(Work instructions) Using the records below, quote only the span that opens with the line containing "In the F14→I/Y57→I/Y58→F" and closes with the line containing "## Trial 3: S10→V/L22→F/Y57→V", exactly and inclusively.

(Records for the exercise)

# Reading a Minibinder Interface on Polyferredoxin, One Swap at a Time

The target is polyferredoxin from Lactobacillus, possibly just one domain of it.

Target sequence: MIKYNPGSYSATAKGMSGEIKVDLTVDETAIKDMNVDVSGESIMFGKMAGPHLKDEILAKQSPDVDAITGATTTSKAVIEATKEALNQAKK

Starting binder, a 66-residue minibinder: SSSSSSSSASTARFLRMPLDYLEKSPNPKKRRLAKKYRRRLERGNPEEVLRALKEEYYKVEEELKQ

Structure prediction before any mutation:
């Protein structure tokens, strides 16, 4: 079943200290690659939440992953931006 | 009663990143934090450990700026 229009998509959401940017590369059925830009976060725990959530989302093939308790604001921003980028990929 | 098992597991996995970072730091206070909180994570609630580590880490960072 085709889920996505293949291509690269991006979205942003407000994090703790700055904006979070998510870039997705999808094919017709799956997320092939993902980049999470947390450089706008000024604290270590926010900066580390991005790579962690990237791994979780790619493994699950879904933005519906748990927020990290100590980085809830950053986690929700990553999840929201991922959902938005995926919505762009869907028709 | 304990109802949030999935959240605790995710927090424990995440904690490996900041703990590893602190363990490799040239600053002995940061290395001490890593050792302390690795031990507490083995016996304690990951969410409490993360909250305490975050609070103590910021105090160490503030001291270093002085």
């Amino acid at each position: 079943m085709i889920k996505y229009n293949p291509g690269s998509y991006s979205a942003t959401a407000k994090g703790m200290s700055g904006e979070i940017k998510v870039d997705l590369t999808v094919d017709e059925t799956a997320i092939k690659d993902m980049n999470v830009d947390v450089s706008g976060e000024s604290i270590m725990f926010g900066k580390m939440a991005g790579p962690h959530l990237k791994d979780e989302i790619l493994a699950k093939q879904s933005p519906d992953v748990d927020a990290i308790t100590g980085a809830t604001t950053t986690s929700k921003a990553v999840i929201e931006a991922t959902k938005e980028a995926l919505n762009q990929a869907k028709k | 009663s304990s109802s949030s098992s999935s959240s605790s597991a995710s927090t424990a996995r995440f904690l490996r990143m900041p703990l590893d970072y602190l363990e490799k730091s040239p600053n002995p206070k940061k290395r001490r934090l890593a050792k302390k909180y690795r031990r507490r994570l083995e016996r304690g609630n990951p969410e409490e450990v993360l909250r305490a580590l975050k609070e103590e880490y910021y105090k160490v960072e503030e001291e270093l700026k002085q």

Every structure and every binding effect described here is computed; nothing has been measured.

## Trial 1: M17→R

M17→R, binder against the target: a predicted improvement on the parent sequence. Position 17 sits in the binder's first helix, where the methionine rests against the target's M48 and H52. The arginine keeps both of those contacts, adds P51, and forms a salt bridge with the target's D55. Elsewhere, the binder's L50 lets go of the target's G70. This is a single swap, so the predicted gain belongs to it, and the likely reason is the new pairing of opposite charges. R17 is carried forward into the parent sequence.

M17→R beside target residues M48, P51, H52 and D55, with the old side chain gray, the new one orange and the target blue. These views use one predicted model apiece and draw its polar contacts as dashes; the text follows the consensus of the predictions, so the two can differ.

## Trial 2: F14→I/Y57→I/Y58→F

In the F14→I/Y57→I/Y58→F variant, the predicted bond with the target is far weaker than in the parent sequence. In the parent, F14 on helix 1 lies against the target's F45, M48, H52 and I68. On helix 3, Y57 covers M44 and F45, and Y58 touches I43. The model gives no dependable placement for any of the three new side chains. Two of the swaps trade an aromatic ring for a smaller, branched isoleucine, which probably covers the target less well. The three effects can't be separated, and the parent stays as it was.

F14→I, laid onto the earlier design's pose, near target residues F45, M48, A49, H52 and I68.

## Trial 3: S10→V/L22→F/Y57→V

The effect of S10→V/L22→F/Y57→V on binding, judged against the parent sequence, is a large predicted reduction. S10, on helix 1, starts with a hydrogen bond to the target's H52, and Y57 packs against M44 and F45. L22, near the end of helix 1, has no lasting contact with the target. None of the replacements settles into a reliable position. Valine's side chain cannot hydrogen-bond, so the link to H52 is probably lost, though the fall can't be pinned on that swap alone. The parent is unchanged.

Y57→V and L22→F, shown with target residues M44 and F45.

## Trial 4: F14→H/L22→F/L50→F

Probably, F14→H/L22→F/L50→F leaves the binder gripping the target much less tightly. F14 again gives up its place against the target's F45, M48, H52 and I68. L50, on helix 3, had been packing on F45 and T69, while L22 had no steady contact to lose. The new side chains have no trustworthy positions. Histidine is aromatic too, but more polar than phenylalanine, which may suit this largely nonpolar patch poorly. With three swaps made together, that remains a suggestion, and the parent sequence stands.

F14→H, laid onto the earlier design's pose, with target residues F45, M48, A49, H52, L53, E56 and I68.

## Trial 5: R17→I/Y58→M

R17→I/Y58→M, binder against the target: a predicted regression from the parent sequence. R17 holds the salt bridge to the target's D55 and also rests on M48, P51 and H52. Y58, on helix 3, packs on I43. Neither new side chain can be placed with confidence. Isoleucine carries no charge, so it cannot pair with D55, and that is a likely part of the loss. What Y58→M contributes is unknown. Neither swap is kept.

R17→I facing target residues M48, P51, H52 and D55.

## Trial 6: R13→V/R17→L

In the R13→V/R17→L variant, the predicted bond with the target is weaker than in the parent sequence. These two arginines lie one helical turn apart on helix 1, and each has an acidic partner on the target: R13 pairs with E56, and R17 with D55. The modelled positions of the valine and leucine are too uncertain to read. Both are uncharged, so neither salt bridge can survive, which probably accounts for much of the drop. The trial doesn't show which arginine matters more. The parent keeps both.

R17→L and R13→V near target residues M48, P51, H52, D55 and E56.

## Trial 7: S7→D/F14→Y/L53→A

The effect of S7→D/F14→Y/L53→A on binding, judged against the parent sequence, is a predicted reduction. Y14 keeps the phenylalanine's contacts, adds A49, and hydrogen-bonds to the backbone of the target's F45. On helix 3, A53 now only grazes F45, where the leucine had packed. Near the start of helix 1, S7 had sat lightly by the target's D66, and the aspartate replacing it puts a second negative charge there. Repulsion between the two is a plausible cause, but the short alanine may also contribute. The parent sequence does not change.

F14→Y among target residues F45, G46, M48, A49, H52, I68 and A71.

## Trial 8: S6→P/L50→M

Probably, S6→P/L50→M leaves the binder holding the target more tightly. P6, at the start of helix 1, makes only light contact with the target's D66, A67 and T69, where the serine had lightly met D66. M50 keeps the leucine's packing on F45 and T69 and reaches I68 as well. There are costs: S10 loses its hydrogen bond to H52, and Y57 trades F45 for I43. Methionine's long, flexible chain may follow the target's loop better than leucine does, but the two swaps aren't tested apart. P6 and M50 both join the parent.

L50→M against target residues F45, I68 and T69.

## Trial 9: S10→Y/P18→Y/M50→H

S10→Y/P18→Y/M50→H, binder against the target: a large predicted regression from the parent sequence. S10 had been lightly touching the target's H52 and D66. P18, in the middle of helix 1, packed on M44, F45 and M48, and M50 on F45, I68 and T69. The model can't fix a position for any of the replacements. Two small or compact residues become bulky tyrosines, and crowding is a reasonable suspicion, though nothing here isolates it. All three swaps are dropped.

(End Records for the exercise)

(Written response)
In the F14→I/Y57→I/Y58→F variant, the predicted bond with the target is far weaker than in the parent sequence. In the parent, F14 on helix 1 lies against the target's F45, M48, H52 and I68. On helix 3, Y57 covers M44 and F45, and Y58 touches I43. The model gives no dependable placement for any of the three new side chains. Two of the swaps trade an aromatic ring for a smaller, branched isoleucine, which probably covers the target less well. The three effects can't be separated, and the parent stays as it was.

F14→I, laid onto the earlier design's pose, near target residues F45, M48, A49, H52 and I68.

## Trial 3: S10→V/L22→F/Y57→V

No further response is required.